Blue Moon Film Festival, Newcastle upon Tyne
Stories about women’s under-representation behind the camera, and dodgy stereotyping in front of it, keep on coming – the latest being a UN-backed study last month that found “deep-seated discrimination and pervasive stereotyping” of women in film. All that makes new, female-focused festivals like this all the more vital. The small programme includes two very different docs on womanhood here: Wonder Women!, on female superheroes; and Kim Longinotto’s Salma, on an admirable Indian poet. There’s also a French comedy (Camille Rewinds), a night of avant garde silent classics (Maya Deren, Germaine Dulac, etc) with live accompaniment, and an “open film night” for local women in search of an audience. Men are encouraged to attend as well, by the way.
Various venues, Tue to 25 Nov
Glasgay!, Glasgow
The most succinctly named festival on the planet, and although the emphasis is on performing arts, there’s a healthy film slant to the LGBT-themed proceedings. Not least because the headline performer is Mr Trash Pope himself, John Waters, who gives a reliably raucous autobiographical lecture, This Filthy World Volume 2. The films are suitably diverse, led by new drama Love Is Strange, in which Alfred Molina and John Lithgow play a New York couple forced out of their comfort zone.
Various venues, Mon to 15 Nov
Kickstarter Film Festival, London
You wouldn’t get far in Hollywood with a pitch like “1980s-tastic martial-arts/cop-thriller pastiche featuring dinosaurs, Vikings and Hitler”, (that’s the premise of Kung Fury) but thanks to Kickstarter, such dreams can became cherished cult movies. It’s safe to say the crowdfunding site has changed the film-making landscape: it has helped back 40,000 movie projects and raise $240m of investment since 2009. Its features are also reaching the big screen – as with the recent Obvious Child (a pretty un-obvious abortion-themed romcom). That’s one of the highlights of this day-long festival showing what the project has achieved so far.
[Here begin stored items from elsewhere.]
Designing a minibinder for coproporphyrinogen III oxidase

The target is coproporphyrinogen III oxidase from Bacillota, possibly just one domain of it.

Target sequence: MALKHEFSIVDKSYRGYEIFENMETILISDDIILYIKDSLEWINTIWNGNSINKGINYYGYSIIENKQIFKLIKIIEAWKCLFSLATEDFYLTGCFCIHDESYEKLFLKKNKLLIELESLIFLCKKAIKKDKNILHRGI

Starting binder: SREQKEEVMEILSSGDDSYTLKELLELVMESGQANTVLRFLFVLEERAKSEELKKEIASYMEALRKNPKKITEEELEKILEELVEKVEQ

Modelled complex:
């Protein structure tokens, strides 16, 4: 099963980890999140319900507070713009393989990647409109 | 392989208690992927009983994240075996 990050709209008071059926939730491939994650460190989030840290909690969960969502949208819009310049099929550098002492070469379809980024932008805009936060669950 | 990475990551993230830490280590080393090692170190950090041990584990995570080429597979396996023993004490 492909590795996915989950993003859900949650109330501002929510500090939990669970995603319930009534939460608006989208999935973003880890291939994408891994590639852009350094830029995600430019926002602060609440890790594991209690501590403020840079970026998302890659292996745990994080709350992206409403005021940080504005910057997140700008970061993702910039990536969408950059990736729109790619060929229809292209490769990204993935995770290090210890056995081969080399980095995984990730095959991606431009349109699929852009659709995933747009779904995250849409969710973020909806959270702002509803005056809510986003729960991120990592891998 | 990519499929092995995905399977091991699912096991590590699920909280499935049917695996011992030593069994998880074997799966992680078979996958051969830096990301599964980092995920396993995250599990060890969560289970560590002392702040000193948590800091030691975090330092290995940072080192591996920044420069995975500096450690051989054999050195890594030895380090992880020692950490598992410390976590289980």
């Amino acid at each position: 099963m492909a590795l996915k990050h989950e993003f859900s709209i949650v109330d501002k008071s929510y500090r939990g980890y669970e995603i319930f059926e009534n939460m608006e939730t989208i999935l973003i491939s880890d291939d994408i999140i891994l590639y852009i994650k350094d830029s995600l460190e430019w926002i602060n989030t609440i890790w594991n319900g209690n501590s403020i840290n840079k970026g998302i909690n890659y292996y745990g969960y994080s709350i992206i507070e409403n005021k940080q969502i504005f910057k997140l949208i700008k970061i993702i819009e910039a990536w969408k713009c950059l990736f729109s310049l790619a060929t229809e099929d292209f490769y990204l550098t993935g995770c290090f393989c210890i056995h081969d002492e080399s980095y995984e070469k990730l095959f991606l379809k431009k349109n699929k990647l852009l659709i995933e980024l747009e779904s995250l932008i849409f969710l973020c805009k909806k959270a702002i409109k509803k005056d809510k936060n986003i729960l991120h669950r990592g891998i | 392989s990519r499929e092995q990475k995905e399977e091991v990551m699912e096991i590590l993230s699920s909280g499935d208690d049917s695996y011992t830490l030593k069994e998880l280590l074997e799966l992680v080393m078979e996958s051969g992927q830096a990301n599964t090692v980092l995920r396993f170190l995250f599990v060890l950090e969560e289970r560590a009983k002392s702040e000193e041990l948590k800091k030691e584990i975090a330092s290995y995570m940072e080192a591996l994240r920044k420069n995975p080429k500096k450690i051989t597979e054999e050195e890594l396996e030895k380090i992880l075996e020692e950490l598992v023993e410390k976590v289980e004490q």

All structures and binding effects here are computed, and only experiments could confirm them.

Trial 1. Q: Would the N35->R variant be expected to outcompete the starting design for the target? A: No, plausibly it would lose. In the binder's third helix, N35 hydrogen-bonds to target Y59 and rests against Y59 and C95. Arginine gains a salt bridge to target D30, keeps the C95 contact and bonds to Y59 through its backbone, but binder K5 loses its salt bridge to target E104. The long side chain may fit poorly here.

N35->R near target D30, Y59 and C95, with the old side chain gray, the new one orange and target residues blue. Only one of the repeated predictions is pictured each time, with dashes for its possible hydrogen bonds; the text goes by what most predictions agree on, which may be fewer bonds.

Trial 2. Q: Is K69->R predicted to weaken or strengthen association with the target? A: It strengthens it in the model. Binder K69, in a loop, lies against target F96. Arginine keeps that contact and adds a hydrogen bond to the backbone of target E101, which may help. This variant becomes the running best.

Prince Charles Cinema, WC2, Sat
London International Animation Festival
It’s all CGI on the big screen these days, but the real innovation in animation is often found elsewhere, among small operations with more imagination than budget, working in media as diverse as paint, sculpture, collage, sand or puppets. All of this and more can be found among the 200 or so films here, along with all-ages workshops to try some techniques out yourself. Highlights include Signe Baumane’s pencil-drawn family memoir Rocks In My Pockets, which she describes as “a funny film about depression”, and colourful Brazilian adventure The Boy And The World, while the shorts programmes include kids’ films, docs and a survey of the Parisian animation scene. Highlights from the festival will play at some 50 cinemas nationwide over the coming months.